[Data extracted from a collection]
━━━━━━━━

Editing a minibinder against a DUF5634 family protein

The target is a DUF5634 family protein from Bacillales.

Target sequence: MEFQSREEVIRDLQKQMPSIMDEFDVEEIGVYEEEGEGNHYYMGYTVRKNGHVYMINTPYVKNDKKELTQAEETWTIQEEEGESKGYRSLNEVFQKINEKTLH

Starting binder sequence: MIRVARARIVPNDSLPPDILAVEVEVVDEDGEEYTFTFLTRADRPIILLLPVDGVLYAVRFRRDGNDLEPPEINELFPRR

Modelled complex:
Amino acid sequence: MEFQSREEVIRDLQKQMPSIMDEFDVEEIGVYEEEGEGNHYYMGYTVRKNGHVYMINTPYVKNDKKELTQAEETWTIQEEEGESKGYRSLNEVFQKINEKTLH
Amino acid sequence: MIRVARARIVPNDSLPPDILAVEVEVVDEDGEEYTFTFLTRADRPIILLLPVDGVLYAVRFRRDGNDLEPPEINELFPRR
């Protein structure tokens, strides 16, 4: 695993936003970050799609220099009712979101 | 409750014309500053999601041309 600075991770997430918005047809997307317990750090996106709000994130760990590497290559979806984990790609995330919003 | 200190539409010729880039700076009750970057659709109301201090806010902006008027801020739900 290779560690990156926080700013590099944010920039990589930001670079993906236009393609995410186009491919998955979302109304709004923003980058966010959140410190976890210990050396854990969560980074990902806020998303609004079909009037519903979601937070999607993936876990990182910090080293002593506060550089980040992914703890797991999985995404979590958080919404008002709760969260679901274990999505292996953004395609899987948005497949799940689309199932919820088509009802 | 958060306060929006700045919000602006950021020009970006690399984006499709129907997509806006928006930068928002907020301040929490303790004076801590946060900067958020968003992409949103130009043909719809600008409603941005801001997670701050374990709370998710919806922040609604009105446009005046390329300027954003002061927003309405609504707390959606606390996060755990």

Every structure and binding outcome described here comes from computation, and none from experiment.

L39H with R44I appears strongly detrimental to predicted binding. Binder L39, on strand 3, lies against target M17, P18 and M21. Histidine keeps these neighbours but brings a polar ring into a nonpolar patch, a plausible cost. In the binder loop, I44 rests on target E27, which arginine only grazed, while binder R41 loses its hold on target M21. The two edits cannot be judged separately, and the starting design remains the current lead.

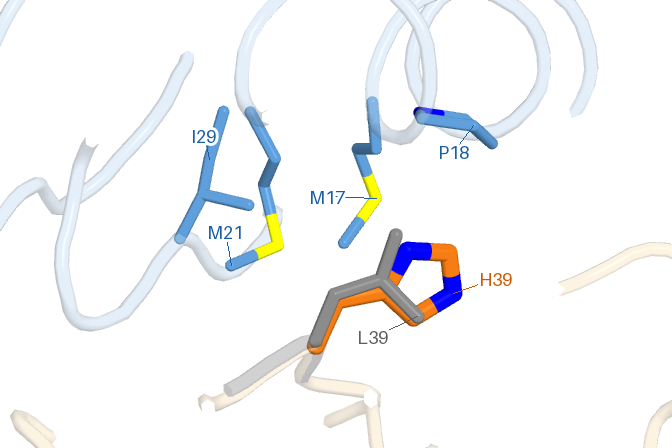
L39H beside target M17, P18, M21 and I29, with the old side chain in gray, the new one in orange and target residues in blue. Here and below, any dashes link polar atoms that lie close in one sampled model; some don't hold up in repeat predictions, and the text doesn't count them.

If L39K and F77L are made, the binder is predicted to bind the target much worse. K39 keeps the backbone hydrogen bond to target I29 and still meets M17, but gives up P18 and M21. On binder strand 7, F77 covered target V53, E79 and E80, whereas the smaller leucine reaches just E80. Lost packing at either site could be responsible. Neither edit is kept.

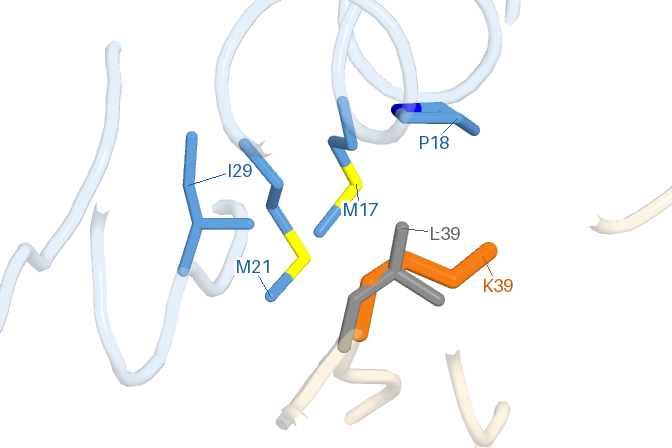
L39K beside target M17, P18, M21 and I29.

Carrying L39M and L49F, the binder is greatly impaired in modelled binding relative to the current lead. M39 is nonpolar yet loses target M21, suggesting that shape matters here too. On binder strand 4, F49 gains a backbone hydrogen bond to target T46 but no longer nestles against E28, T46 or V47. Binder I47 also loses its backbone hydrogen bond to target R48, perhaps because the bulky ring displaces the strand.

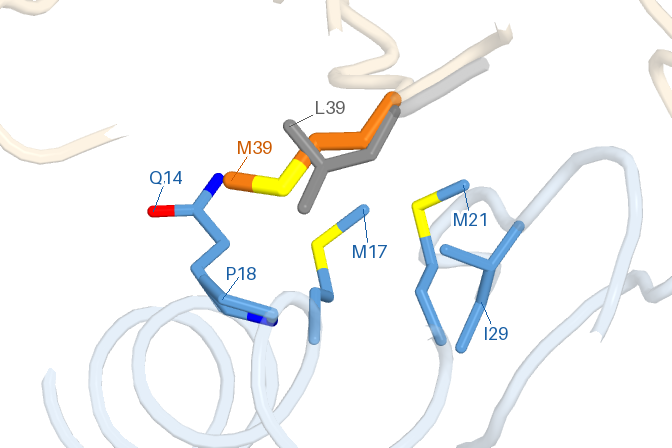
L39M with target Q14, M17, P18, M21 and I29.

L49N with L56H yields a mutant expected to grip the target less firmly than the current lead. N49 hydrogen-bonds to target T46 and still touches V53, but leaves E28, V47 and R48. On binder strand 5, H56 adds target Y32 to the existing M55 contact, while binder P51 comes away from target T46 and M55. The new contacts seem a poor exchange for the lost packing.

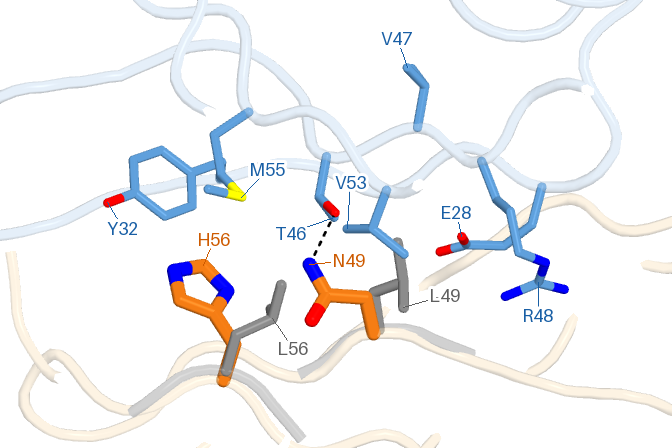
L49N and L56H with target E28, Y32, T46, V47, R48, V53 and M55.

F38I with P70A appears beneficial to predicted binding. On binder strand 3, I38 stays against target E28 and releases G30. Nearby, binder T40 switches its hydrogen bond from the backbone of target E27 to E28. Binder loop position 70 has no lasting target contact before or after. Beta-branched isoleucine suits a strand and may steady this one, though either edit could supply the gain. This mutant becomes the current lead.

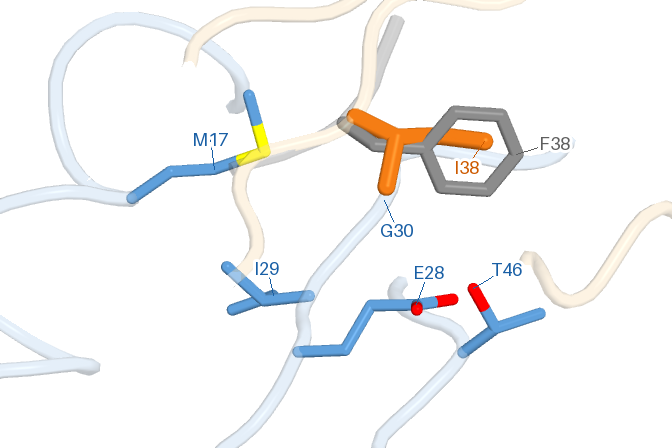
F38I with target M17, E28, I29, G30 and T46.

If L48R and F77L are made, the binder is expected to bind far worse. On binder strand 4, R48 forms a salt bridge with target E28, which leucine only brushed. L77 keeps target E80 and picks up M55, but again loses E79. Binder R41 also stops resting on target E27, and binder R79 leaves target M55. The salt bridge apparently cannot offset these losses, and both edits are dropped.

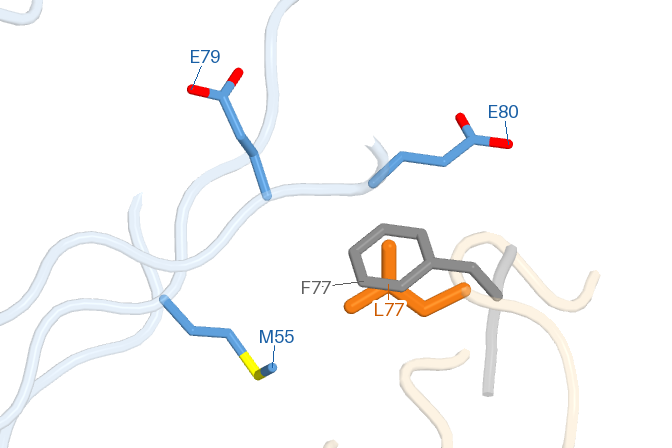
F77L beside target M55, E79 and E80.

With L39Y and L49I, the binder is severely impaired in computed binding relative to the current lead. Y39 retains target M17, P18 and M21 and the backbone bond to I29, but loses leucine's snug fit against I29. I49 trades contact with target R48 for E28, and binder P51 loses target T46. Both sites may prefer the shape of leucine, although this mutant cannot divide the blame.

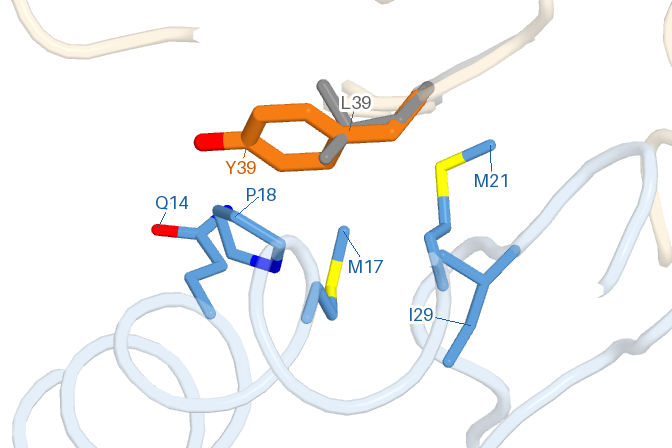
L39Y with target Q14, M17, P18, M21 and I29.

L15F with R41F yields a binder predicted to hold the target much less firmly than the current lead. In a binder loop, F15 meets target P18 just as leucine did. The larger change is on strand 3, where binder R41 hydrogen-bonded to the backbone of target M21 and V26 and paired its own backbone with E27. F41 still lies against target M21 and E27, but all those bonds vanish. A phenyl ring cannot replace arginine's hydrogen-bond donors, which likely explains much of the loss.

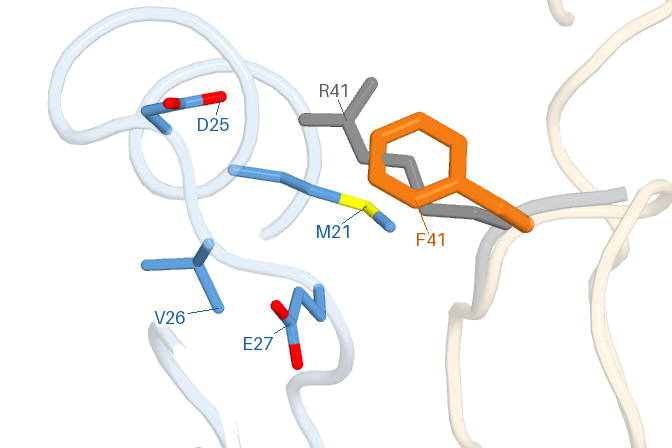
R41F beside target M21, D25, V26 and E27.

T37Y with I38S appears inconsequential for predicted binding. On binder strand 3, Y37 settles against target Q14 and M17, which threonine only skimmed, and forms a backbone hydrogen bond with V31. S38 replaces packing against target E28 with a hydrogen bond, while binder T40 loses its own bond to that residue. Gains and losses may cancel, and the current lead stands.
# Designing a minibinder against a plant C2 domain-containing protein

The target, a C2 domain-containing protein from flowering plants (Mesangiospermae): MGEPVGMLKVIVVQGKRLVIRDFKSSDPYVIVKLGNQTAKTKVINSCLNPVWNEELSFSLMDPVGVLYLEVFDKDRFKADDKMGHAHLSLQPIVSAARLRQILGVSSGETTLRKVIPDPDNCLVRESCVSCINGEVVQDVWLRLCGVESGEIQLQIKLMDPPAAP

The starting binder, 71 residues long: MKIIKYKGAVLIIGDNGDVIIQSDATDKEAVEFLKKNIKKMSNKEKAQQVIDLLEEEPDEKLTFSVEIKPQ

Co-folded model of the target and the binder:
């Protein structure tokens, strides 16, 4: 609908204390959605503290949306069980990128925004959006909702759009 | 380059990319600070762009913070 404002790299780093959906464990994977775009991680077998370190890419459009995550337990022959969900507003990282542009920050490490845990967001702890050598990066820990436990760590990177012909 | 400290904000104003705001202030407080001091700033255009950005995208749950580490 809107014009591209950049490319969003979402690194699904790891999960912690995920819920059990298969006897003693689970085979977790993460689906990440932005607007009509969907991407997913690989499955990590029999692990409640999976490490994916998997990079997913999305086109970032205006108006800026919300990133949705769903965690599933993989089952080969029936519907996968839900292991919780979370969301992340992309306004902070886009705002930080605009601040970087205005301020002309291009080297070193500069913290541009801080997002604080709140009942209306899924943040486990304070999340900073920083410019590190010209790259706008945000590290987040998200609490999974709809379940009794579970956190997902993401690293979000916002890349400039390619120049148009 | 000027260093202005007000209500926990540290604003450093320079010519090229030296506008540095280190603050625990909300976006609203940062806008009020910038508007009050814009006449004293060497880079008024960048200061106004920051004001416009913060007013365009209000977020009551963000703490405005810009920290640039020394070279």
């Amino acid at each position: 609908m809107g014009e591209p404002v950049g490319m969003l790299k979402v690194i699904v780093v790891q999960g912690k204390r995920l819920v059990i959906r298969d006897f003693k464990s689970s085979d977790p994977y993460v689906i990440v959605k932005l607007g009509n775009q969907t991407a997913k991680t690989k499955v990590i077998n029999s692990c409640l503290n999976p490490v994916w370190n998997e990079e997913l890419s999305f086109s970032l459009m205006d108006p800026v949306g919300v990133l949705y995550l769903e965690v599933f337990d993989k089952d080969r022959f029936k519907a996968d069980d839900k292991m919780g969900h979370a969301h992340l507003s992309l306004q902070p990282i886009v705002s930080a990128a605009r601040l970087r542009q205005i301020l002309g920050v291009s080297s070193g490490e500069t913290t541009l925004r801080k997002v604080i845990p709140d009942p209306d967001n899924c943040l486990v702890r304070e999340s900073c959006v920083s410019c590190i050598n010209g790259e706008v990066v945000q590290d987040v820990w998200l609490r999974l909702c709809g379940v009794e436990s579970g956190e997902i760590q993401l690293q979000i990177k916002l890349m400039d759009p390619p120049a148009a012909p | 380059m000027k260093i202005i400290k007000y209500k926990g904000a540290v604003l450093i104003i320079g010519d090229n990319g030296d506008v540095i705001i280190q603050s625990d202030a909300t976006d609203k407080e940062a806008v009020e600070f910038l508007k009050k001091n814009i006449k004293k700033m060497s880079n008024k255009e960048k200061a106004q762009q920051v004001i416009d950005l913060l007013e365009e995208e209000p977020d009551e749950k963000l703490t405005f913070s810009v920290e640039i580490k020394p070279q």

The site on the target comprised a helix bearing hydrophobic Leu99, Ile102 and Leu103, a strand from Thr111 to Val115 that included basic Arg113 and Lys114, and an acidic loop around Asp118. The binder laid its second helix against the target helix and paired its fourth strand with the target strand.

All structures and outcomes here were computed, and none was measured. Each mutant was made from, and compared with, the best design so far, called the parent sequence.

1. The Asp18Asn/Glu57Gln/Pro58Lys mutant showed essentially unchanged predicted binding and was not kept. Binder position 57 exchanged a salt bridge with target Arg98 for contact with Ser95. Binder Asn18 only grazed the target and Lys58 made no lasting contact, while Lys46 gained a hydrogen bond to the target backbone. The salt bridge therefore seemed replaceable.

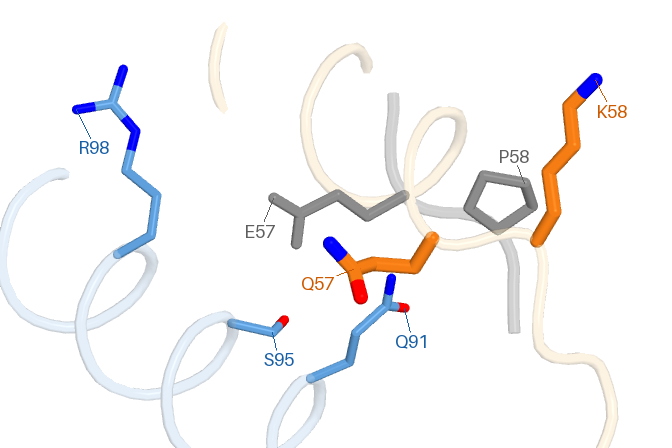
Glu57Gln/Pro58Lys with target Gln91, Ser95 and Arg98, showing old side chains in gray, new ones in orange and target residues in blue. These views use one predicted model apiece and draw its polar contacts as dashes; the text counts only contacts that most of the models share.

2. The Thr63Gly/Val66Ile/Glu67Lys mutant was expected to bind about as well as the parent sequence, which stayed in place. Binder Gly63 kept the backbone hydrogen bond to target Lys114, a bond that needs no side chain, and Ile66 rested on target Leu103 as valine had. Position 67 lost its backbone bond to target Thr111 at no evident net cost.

━━━━━━━━

▶ _INSTRUCTIONS TO FOLLOW_
Search the entries above for the string "less". Copy each line that holds it.

▶ _WRITTEN REPLY_
L49N with L56H yields a mutant expected to grip the target less firmly than the current lead. N49 hydrogen-bonds to target T46 and still touches V53, but leaves E28, V47 and R48. On binder strand 5, H56 adds target Y32 to the existing M55 contact, while binder P51 comes away from target T46 and M55. The new contacts seem a poor exchange for the lost packing.
L15F with R41F yields a binder predicted to hold the target much less firmly than the current lead. In a binder loop, F15 meets target P18 just as leucine did. The larger change is on strand 3, where binder R41 hydrogen-bonded to the backbone of target M21 and V26 and paired its own backbone with E27. F41 still lies against target M21 and E27, but all those bonds vanish. A phenyl ring cannot replace arginine's hydrogen-bond donors, which likely explains much of the loss.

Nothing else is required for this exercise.